第二天,第二道蒸。减火两成。

    硬柱按老头的要求控火,从灶眼里观察火苗的颜色,红火偏大,蓝火偏小,红蓝之间才是正好。

    翻面的时候孙瞎子让硬柱上手。硬柱用竹片一颗一颗翻,翻了几颗,孙瞎子说:“慢了。手指头翻,比竹片快三倍。”

    “不烫吗?”

    “烫。烫习惯了就好了。”

    硬柱用手指翻了几颗,果子刚出笼还带着热气,烫的他手指发红。但他没缩手。

    孙瞎子在旁边看着,没说话。

    第三天,出事了。

    第三道蒸,孙瞎子加了火。

    硬柱蹲在灶边看着火苗蹿上去,比前两天都大。他皱了一下眉。

    “师傅,第三道不是应该减火吗?果皮已经蒸了两道了,再加火会不会蒸破?”

    他已经改口叫了“师傅”。这个称呼是从第二天晚上开始自然换过来的,谁也没提。

    孙瞎子的脸沉了下来。

    他把蒸笼盖往灶台上一摔,“啪”的一声,吓得院子里的麻雀飞了一片。

    “第三道蒸是逼表层残余水分!不加火逼不透!”

    孙瞎子指着蒸笼里的果子。

    “你看,两道蒸完表皮收缩了一层,但里头的水分没走干净,缩在果皮和果肉之间。你不加火往外逼,这层水分就闷在里头,后面再怎么蒸都是夹生的。”

    硬柱没吭声。

    “你以为你看了一页书就全会了?”孙瞎子的声音拔高了一截,“这行当干了四十年的人都不敢说全会,你来了三天就敢质疑我的火候?”

    硬柱依然蹲在灶边,两只手搁在膝盖上,既没站起来争辩,也没有开口道歉。

    他知道老头是在害怕。

    怕又来一个学了半吊子就走的人。县药材公司的人来过,问了两句就想上手;乡干部来过,连蒸笼都没摸就要挂技术顾问的牌子。一个个都是学了一层皮就跑了,没有一个肯蹲下来从灶边烧火开始学。

    硬柱蹲着没动,灶里的火烧的呼呼响。

    过了好一会儿,孙瞎子哼了一声,转身去看蒸笼。

    当天晚上,两人照例蹲在门槛上吃苞米碴子粥。

    孙瞎子端出来两碗。硬柱接过来,发现碗里的粥比昨天稠了,上面还有一勺白糖,化了一半,在粥面上画了个小圈。

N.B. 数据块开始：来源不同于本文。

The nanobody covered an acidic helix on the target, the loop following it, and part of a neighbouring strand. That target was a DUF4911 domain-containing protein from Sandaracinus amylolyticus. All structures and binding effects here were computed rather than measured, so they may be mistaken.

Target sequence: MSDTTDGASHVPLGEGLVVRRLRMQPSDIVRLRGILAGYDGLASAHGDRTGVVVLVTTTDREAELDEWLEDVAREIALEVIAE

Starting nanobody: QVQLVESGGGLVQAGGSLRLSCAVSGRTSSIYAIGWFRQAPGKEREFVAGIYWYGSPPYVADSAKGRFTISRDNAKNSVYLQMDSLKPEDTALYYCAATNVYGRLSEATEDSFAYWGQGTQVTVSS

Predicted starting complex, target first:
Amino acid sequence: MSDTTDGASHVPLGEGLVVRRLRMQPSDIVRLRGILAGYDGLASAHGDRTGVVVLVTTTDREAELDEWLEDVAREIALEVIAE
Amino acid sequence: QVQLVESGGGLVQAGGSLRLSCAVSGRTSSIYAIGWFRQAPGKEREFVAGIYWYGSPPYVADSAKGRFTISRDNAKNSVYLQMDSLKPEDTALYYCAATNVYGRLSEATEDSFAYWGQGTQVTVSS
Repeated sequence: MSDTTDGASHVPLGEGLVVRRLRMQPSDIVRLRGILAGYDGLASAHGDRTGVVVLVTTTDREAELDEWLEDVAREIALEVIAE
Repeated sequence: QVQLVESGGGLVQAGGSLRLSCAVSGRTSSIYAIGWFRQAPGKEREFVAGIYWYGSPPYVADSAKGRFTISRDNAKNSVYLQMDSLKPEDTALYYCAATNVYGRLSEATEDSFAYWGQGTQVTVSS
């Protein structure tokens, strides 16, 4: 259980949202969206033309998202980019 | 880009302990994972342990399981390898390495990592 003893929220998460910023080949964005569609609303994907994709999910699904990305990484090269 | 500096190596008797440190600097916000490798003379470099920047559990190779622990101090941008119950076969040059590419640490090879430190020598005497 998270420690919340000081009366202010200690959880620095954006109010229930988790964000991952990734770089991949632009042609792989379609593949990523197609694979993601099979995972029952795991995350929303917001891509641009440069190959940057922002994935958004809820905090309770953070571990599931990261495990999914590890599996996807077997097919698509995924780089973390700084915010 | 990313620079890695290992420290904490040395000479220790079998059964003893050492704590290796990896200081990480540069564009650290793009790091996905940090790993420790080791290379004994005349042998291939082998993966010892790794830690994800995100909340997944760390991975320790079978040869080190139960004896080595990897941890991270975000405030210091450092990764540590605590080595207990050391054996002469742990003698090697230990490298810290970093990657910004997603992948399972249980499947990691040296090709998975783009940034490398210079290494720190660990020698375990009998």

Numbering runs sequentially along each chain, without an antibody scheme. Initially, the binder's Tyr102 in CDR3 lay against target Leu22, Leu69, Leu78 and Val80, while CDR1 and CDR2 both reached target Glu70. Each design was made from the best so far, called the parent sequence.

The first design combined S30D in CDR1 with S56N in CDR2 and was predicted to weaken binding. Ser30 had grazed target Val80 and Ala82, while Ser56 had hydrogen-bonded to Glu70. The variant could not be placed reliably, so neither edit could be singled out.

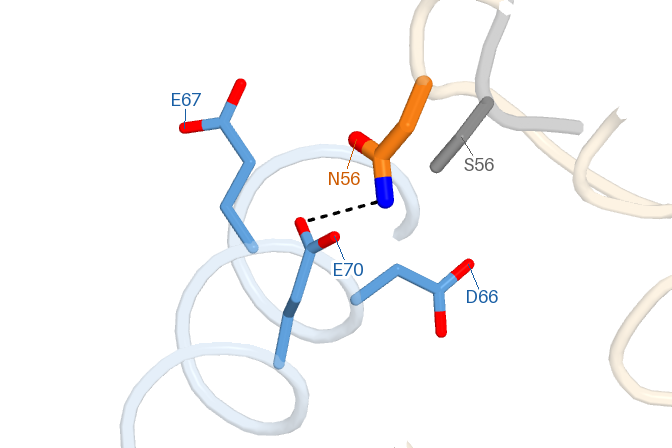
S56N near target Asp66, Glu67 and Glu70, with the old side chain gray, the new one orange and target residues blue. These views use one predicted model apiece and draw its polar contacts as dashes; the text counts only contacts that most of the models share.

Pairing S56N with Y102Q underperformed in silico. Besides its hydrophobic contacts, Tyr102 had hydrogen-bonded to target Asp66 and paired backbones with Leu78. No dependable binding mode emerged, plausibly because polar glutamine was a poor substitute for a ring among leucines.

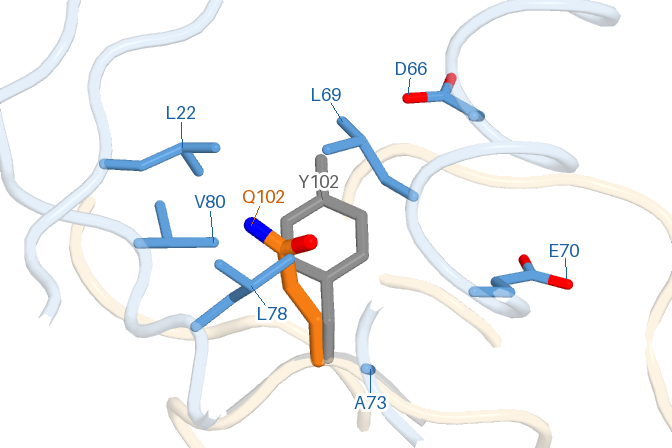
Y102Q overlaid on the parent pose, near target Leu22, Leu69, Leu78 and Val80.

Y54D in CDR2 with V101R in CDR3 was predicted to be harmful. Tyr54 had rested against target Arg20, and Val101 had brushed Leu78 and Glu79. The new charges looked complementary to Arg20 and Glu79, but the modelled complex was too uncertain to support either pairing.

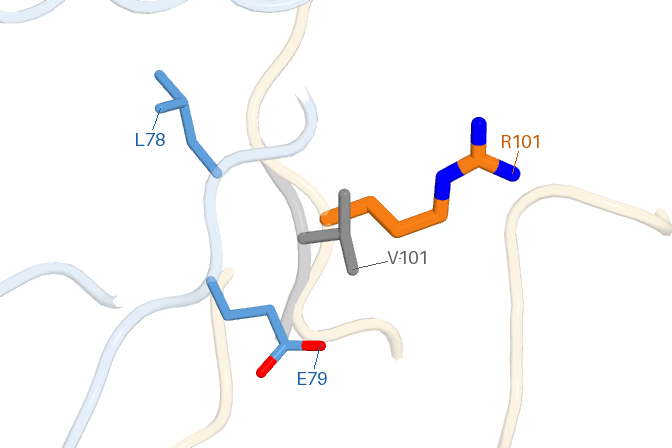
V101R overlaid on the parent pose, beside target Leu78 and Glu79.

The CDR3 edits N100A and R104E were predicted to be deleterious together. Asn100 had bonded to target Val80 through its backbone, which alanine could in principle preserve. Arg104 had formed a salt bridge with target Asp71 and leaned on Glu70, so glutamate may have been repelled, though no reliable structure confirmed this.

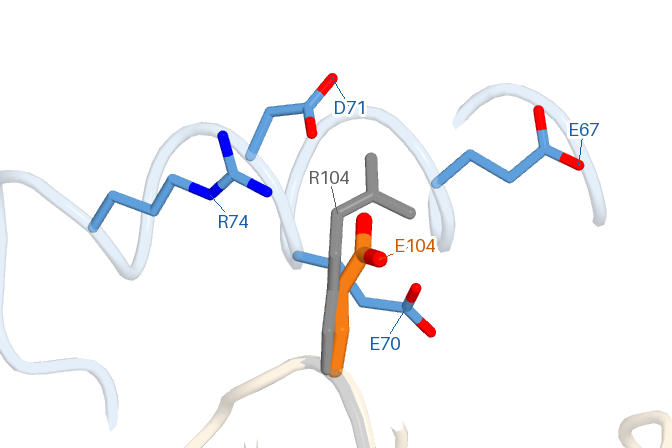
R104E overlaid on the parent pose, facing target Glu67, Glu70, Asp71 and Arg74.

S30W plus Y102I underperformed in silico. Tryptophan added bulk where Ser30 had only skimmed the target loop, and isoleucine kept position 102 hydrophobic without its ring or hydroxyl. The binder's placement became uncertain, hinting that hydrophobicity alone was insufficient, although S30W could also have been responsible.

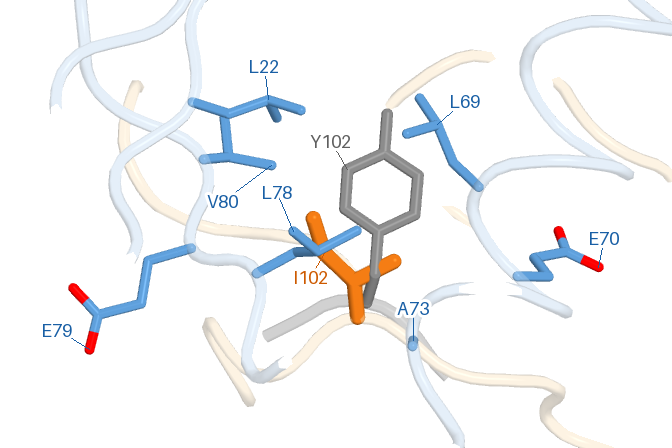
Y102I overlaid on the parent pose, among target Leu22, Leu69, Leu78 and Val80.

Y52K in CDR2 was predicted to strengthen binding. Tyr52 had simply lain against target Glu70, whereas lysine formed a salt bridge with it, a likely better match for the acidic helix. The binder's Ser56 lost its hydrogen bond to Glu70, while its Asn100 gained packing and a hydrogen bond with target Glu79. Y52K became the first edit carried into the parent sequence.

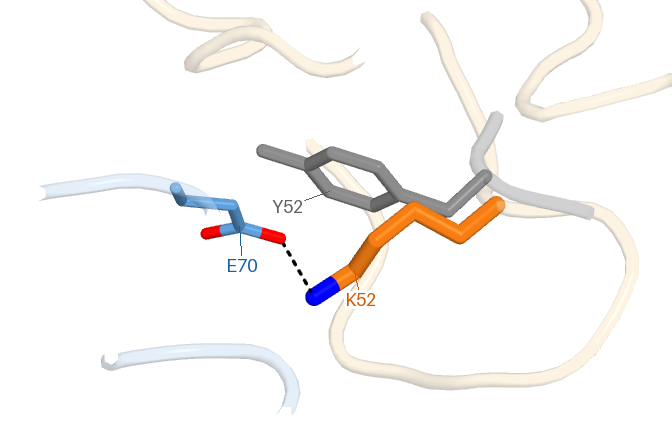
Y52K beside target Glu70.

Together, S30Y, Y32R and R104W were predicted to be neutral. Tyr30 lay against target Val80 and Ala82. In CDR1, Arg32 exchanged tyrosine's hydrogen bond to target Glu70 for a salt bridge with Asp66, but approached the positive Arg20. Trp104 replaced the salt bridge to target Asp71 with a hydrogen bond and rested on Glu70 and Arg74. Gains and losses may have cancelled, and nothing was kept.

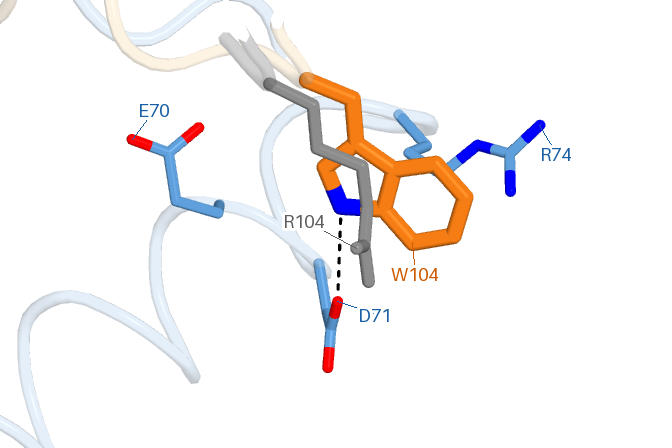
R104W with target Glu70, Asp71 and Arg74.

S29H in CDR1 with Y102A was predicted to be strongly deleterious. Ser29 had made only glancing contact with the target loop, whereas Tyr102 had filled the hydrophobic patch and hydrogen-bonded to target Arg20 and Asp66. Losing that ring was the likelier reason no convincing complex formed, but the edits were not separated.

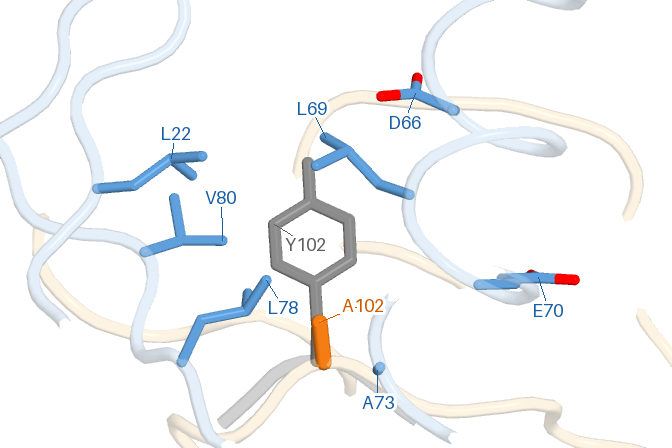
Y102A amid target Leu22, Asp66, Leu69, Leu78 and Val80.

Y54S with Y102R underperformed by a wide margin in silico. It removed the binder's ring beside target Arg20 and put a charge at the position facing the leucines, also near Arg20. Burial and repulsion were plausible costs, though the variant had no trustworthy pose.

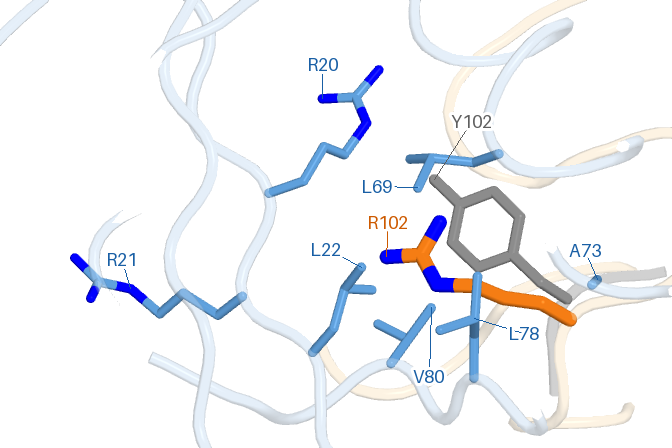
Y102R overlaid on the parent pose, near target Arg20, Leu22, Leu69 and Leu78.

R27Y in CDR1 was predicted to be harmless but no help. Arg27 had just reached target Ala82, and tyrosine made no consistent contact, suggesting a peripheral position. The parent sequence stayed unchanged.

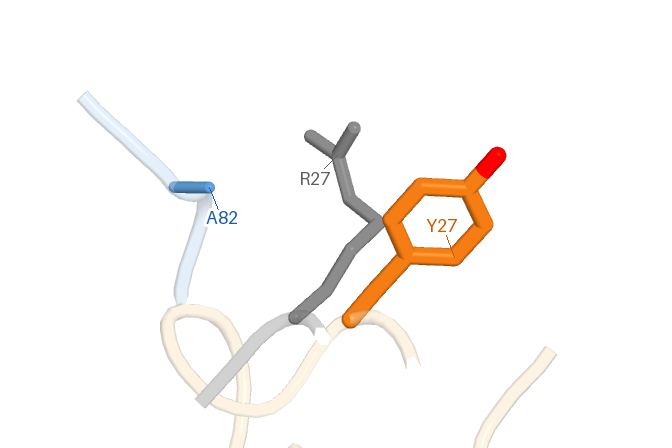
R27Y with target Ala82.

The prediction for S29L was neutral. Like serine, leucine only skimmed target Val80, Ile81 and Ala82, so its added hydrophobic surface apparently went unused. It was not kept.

    他看了一眼孙瞎子。老头低着头喝粥,什么也没说。

    硬柱也什么都没说,埋头喝了。

    甜的。

    第四天,第四道蒸。正常。

    硬柱不再质疑火候,老头让加就加,让减就减。但他的眼睛一直没闲着,紧紧追着蒸笼、火苗和孙瞎子的每一个动作。他在用眼睛学。

    孙瞎子注意到了,但没说破。

    下午晒果的时候,老头忽然开了话匣子。

    “你知道我师父是谁不?”

    “不知道。”

    “哈尔滨同仁堂,李长青。李先生。”

    他说李先生这三个字时,声音里满是敬重,是硬柱从未听过的语气。

    “李先生是满洲国那会儿学的手艺,日本人占了药铺他不干了,跑到乡下躲了八年,光复之后回去,药铺没了。他就在镇上开了个小作坊,收徒弟,传手艺。我十六岁跟他学的,学了六年。”

    “六年?”

    “六年。头两年就是烧火。跟你现在一样,蹲在灶边,他让加就加,让减就减,不许问为什么。第三年才让我上手翻面。第四年教我选果。第五年教我调火候。第六年他把那本书给我看了。”

    “《炮制秘录》?”

    “嗯。”孙瞎子的声音低了下来,“他说,这本书三代人写的,第一代是他师父的师父,咸丰年间的人。每一代加一点东西进去,到我这儿是第四代了。他说这手艺传给我,就是因为我笨,只有笨人才肯老老实实蹲六年。”

    硬柱看着他。

    “后来呢?”

    “后来公私合营,药铺归了国家,李先生不干了。说他的手艺传不进工厂里。走的那天把书给了我,说了一句话。”

    “什么话?”

    “‘药医不死病,佛度有缘人。别把手艺卖贱了。’”

    院子里安静了一会儿。竹匾上的果子在太阳底下慢慢变色,空气里全是酸甜的药味。

    第五天,半夜下雨了。

    硬柱在靠山屯家里睡着了,秀兰推醒他:“下雨了。”

    硬柱翻身爬起来,看了一眼窗外。雨不大,但密。这种春雨能下一夜。

    院子里三匾药材还晒着。

    他抓起衣服就往外跑。秀兰喊了一句“路上慢点”,人已经跨上摩托了。

    六十多里路,夜里的土路又滑又颠,摩托车灯在雨幕里晃出一道昏黄的光柱。硬柱把油门拧到底,车轮溅起的泥浆糊了一裤腿。

    一个半小时。

    到的时候,孙瞎子已经在院子里了。